Medical Breakthrough For New Zealand Company
9 May 2002
Clever technology that has its origins in the dairy industry is showing promise in the medical arena, helping surgeons make informed assessments during liver operations.
Auckland developer and manufacturing company Keam Holdem has developed the country’s first automatic measurement technology for the fat content in liver. It is now undergoing clinical trials at Auckland Hospital through the University of Auckland’s School of Medicine, with results expected later this year.
Designed to provide a highly accurate measure of fat content during liver operations and transplants, its accuracy supersedes subjective visual assessments and assists surgeons to ensure the liver is in viable condition.
According to Dr Richard Keam, accurate measurement of the liver fat content during an operation means surgeons know how much of the organ needs to be left to be viable.
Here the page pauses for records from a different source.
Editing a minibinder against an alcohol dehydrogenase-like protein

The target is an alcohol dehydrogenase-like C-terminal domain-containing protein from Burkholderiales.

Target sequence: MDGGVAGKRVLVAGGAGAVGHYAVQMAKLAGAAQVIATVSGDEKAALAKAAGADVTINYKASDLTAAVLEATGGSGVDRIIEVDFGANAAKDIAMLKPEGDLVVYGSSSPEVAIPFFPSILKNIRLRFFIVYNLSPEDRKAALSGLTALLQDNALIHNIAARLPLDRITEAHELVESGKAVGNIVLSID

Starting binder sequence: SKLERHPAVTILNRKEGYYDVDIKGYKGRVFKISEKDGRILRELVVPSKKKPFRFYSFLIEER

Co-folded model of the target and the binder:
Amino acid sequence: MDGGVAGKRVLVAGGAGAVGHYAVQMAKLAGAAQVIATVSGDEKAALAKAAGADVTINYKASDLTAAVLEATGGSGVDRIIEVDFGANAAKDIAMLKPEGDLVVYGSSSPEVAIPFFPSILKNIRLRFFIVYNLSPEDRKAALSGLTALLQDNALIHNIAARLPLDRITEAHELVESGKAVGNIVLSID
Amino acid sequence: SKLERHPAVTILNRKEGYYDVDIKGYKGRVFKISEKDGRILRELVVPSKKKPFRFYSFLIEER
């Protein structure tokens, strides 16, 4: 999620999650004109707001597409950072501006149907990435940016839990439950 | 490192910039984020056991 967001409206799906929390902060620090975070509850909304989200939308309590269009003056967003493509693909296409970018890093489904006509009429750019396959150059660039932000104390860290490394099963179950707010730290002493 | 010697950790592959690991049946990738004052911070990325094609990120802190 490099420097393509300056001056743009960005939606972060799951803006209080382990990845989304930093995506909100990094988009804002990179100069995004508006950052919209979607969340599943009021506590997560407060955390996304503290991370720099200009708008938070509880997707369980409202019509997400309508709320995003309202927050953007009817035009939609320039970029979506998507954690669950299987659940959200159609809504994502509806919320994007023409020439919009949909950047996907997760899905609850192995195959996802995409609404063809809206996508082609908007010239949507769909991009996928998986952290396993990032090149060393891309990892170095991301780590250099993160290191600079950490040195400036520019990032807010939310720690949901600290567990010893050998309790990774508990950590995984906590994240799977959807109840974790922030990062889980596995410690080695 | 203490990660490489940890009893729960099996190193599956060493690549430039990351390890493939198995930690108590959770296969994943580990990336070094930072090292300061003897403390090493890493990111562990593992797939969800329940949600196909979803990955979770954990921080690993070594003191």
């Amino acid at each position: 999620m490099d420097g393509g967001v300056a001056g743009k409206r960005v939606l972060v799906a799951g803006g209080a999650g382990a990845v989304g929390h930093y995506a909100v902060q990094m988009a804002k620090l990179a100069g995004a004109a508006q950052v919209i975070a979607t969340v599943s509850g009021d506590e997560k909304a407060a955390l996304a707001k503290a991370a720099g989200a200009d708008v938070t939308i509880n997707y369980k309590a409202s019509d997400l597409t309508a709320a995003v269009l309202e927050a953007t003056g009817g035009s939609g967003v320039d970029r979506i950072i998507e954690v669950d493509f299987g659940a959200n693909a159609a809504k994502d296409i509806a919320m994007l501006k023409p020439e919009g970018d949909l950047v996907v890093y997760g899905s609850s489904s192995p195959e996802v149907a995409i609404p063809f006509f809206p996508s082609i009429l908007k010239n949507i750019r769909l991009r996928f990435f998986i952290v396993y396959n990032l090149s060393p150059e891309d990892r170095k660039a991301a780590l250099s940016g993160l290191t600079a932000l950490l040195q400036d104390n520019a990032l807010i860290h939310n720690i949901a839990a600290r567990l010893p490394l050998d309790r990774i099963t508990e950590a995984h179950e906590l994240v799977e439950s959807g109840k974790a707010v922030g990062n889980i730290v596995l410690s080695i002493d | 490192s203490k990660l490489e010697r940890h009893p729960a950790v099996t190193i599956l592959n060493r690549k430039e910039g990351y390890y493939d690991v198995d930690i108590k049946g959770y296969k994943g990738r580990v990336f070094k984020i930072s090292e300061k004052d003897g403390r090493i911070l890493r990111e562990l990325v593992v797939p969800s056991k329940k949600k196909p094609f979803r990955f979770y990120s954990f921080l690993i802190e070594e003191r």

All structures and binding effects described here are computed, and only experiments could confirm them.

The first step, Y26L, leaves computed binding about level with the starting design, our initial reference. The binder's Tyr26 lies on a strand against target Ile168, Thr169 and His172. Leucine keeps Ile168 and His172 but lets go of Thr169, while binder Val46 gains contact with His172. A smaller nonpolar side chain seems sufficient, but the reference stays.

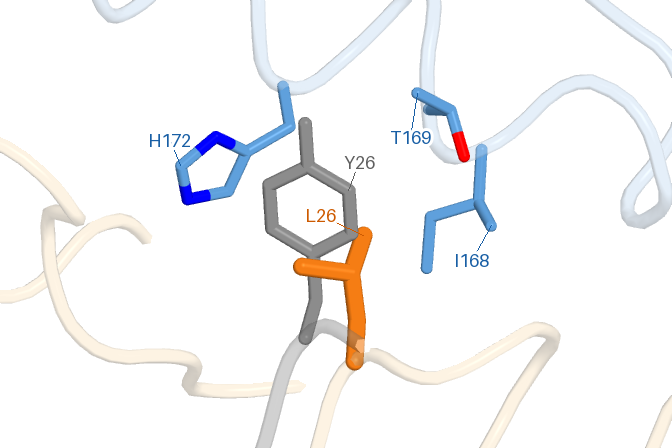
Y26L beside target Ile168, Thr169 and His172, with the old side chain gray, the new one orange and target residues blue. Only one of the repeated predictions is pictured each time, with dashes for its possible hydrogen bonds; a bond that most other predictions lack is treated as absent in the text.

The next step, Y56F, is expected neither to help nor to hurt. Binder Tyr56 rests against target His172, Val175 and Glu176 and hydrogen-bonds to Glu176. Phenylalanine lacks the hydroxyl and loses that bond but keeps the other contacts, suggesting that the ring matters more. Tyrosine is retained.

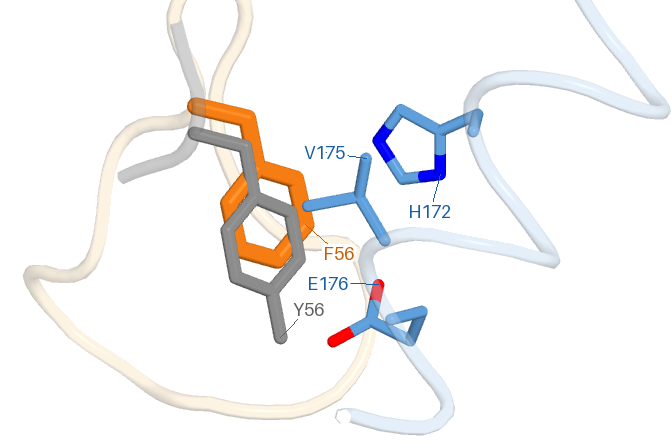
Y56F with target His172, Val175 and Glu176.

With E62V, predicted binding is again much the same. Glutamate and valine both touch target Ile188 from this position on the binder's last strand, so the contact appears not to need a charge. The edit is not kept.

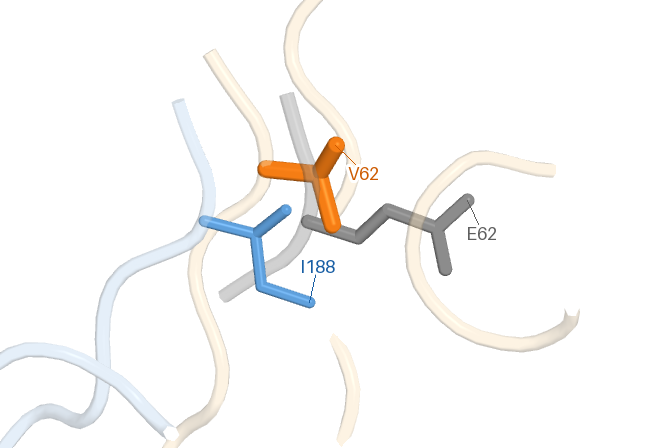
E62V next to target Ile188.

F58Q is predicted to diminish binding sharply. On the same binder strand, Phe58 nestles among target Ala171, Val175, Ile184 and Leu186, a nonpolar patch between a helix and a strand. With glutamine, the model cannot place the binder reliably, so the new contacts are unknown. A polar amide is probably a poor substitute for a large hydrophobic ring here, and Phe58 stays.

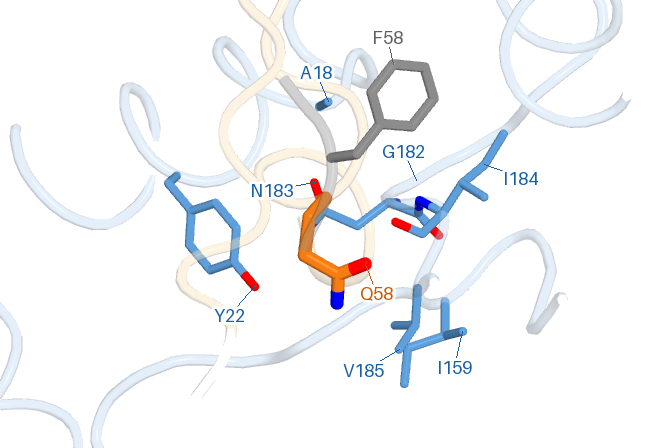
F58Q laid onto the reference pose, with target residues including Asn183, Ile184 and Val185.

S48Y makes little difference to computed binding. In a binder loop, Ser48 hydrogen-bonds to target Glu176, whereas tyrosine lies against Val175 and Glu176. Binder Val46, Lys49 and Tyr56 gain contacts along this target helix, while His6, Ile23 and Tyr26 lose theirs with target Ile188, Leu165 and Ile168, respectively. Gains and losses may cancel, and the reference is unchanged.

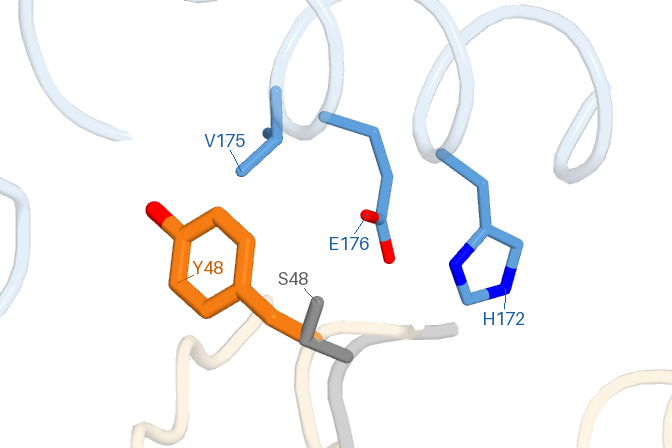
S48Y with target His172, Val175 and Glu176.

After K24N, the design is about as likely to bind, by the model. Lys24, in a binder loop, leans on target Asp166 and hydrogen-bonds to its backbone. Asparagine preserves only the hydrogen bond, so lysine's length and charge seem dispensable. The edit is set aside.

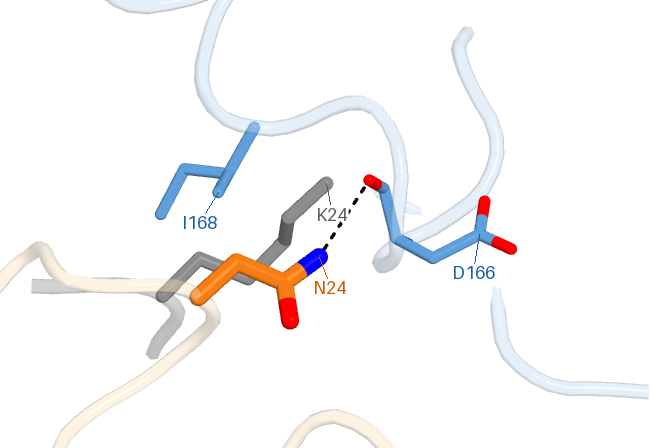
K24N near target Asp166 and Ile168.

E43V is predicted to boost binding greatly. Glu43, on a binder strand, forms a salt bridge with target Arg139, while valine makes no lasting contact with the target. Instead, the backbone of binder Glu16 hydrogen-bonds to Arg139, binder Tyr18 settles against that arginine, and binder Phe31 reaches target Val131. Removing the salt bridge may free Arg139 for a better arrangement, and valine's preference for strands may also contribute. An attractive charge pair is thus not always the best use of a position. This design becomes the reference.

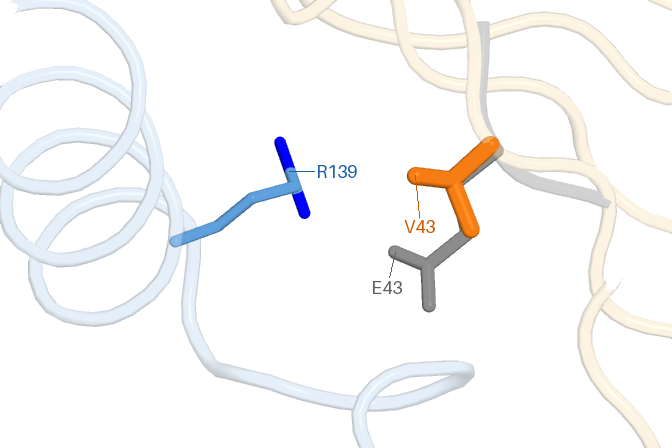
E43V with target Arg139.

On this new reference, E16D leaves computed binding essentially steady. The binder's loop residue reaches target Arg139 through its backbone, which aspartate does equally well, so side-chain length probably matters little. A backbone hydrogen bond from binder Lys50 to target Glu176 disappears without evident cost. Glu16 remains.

It also helps assess the quality of donor livers.
Keam Holdem received significant research funding from Technology New Zealand, through its TBG Scheme to develop the system. Dr Richard Keam says the application is a progression from the company’s expertise in microwave technology to measure moisture in cheese and butter during processing, developed with Fonterra and the New Zealand Dairy Research Institute.
“We already had measurement technology, so we looked at how we could translate it into a medical field, and add automation to make the surgeon’s job easier,” he says.
Dr Keam says the niche is a new one for the company, which is actively looking for potential partners to ease its way into the large US market.
“It’s a good first step in a new market and we can see more potential for microwave technology in a biomedical field – perhaps even refining it for the holy grail of breast tumour detection,” says Dr Keam.